An idea dawned on him slowly. But I could get on a tree.
He immediately set off back into the forest, back the way they'd come. His human body was strong, but his Na'vi body was something else entirely. Grace had amused him once by doing fifty one-armed handstand pushups back at Hell's Gate. He remembered how Neytiri had been able to easily hold him straight-armed out over the branch back at Hometree. He could climb a tree. He just needed to find one tall enough.
Or hell, any tree. The canopy above was so thick that even if the tree wasn't the tallest around, he figured he could just hop to the next one, and the next, until he was able to look out over the forest. Hometree wasn't more than ten miles away, he reasoned, and it would be literally impossible to miss, once he got his head above the leaves.
A few hundred feet in, he spotted a large, moss-chased tree with a tempting, low-hanging branch that he could use. It was really kind of amazing how easily he was able to pull his body up onto it. The Na'vi were really incredible.
With many scrapes and cuts, it worked. At the top of the tree, with the wind on his face, he could see above the leaves, see Hometree blotting out the horizon. There was already a glow amid its shadowy branches, lit by the bioluminescent insects the Na'vi held in skins, placed along the branches like street lights.
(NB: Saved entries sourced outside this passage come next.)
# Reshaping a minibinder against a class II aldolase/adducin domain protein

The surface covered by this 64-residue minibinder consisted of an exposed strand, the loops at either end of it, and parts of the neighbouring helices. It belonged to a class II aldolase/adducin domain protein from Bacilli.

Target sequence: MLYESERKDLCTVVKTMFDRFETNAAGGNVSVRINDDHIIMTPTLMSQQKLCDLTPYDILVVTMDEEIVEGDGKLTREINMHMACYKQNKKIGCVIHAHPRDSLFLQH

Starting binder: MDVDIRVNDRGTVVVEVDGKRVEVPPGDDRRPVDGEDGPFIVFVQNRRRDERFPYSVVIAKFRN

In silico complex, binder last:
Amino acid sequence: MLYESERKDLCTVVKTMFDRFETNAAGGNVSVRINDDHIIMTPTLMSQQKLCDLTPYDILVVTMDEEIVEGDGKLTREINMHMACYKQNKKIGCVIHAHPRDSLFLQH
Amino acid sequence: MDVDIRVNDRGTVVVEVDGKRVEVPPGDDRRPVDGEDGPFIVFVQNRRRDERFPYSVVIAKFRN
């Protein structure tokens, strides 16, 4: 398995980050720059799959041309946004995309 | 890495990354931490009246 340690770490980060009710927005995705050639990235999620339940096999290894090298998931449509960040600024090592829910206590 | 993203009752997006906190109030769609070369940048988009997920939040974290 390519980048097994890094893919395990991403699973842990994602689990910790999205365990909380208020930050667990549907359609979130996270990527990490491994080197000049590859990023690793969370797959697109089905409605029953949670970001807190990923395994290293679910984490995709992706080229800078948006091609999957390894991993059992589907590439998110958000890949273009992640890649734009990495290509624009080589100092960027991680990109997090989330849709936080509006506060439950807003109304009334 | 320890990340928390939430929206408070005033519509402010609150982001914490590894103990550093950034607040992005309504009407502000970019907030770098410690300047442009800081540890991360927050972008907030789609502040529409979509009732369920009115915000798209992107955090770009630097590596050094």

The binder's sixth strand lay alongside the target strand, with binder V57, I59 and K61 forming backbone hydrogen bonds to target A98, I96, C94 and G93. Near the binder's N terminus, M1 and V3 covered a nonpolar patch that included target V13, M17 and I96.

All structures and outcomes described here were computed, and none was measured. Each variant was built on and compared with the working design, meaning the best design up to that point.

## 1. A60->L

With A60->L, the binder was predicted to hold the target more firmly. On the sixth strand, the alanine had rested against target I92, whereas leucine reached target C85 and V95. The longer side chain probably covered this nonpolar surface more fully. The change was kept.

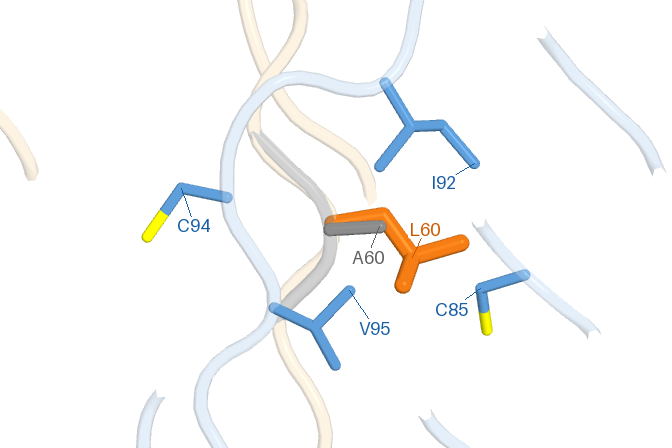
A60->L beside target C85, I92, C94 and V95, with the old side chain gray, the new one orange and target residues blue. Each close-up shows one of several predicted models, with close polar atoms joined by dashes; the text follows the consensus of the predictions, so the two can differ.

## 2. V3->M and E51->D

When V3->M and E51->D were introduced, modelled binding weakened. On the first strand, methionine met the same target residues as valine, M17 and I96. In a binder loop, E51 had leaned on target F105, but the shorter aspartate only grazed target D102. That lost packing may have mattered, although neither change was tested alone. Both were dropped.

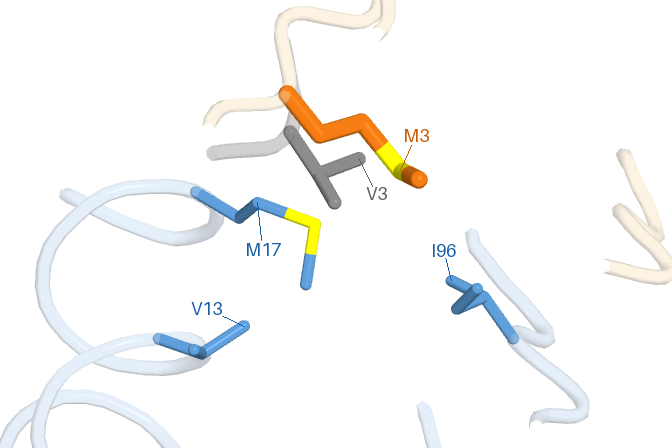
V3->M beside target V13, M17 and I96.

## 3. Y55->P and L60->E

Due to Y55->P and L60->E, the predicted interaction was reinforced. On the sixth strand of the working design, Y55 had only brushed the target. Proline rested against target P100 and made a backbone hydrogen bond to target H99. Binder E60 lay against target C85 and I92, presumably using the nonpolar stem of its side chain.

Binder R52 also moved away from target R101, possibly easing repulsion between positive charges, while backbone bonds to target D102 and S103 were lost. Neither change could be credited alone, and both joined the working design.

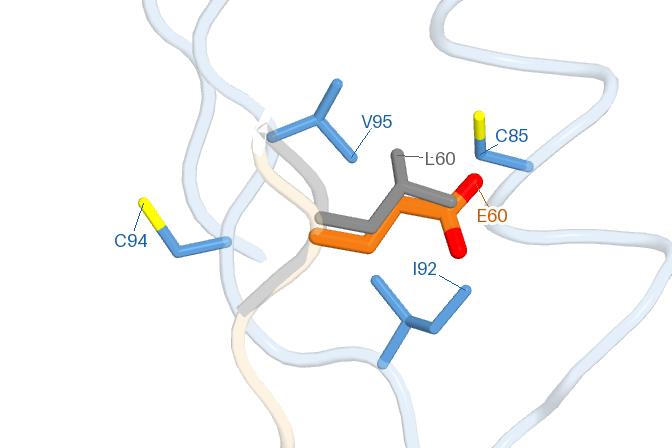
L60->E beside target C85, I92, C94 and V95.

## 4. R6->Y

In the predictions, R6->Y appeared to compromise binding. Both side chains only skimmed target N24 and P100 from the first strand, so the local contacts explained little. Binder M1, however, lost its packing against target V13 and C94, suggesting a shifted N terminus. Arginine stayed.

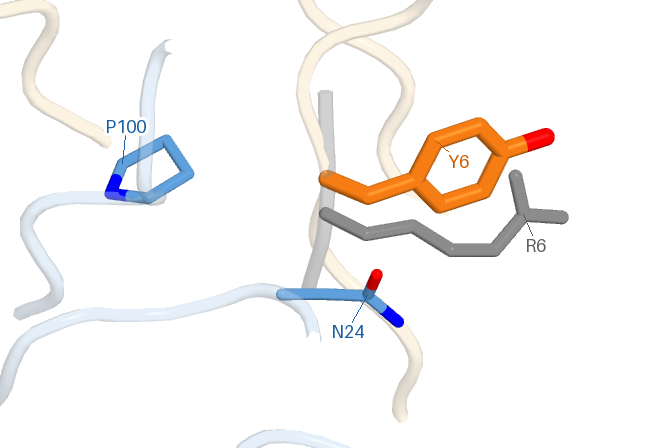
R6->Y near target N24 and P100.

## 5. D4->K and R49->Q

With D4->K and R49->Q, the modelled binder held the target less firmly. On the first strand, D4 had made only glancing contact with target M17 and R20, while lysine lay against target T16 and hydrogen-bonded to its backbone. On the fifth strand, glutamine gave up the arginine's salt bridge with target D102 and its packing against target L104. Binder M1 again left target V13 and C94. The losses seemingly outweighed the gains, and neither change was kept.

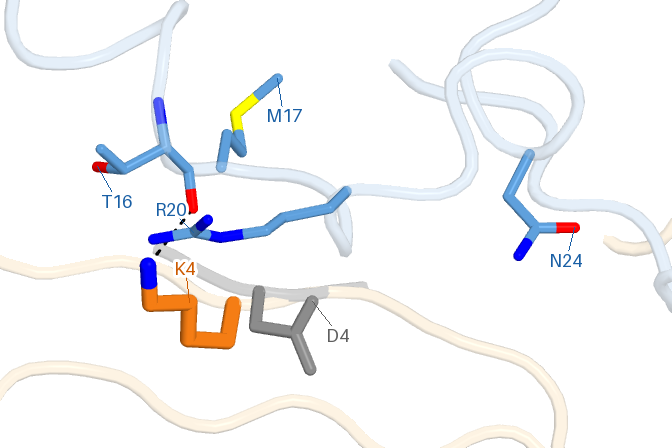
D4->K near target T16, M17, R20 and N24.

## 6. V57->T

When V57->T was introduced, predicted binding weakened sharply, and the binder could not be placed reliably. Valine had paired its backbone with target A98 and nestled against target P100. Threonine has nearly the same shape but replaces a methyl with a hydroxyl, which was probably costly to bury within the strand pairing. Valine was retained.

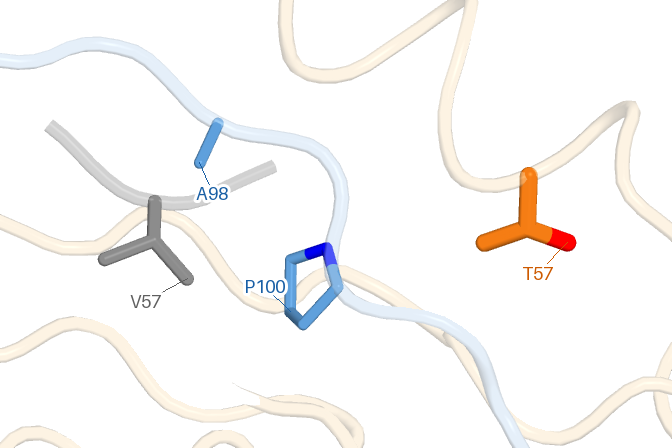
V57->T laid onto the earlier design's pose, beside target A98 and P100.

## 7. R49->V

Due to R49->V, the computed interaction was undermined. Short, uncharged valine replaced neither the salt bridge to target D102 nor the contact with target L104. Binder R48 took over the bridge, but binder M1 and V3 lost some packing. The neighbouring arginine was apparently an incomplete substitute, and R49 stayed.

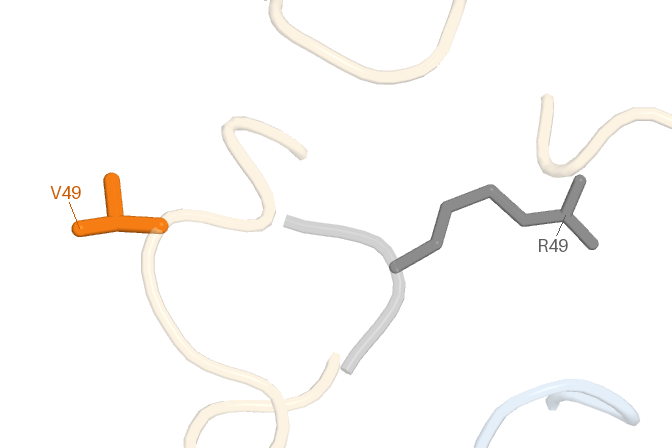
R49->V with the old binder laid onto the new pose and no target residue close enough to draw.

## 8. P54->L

Night was sneaking quickly into the sky. He knew it would take him more than a few hours to get back to the village – he'd have to climb trees every now and again too, to check his course. His marine training came back to him. Better to stay concealed now when he was at a disadvantage. It would be different than the last time – he was in control this time. He could handle the night. So far the only things he'd seen much of in the tree tops were those lemurs, and Doctor Augustine had said they weren't aggressive. He knew there must be dangerous things in the tree tops – this was Pandora, after all – but his chances were better up here than down on the forest floor, with the viper wolves. He would have to ask Neytiri – or more likely Grace, as things stood now – how the Na'vi kept the packs away.
The Pandoran nights were mild, and he was comfortable enough in the open air. The tree's massive trunk had a deep deformity close to the top, and he was able to tuck himself into the space well enough. His limber Na'vi body was even fairly comfortable. He would sleep, and wait with Grace and Norm for morning before coming back. Maybe they could give him some tips on how to navigate the forest a little better, so he could get back to Hometree.
He closed his eyes, and his mind fled the Na'vi body for his human one hundreds of miles away. If he'd been awake, he might have heard Neytiri go hurtling through the forest beneath the tree like a gazelle, might have heard her wordless noises of frustration as she searched the school clearing for him. She called over and over his name into the night as it began to glow.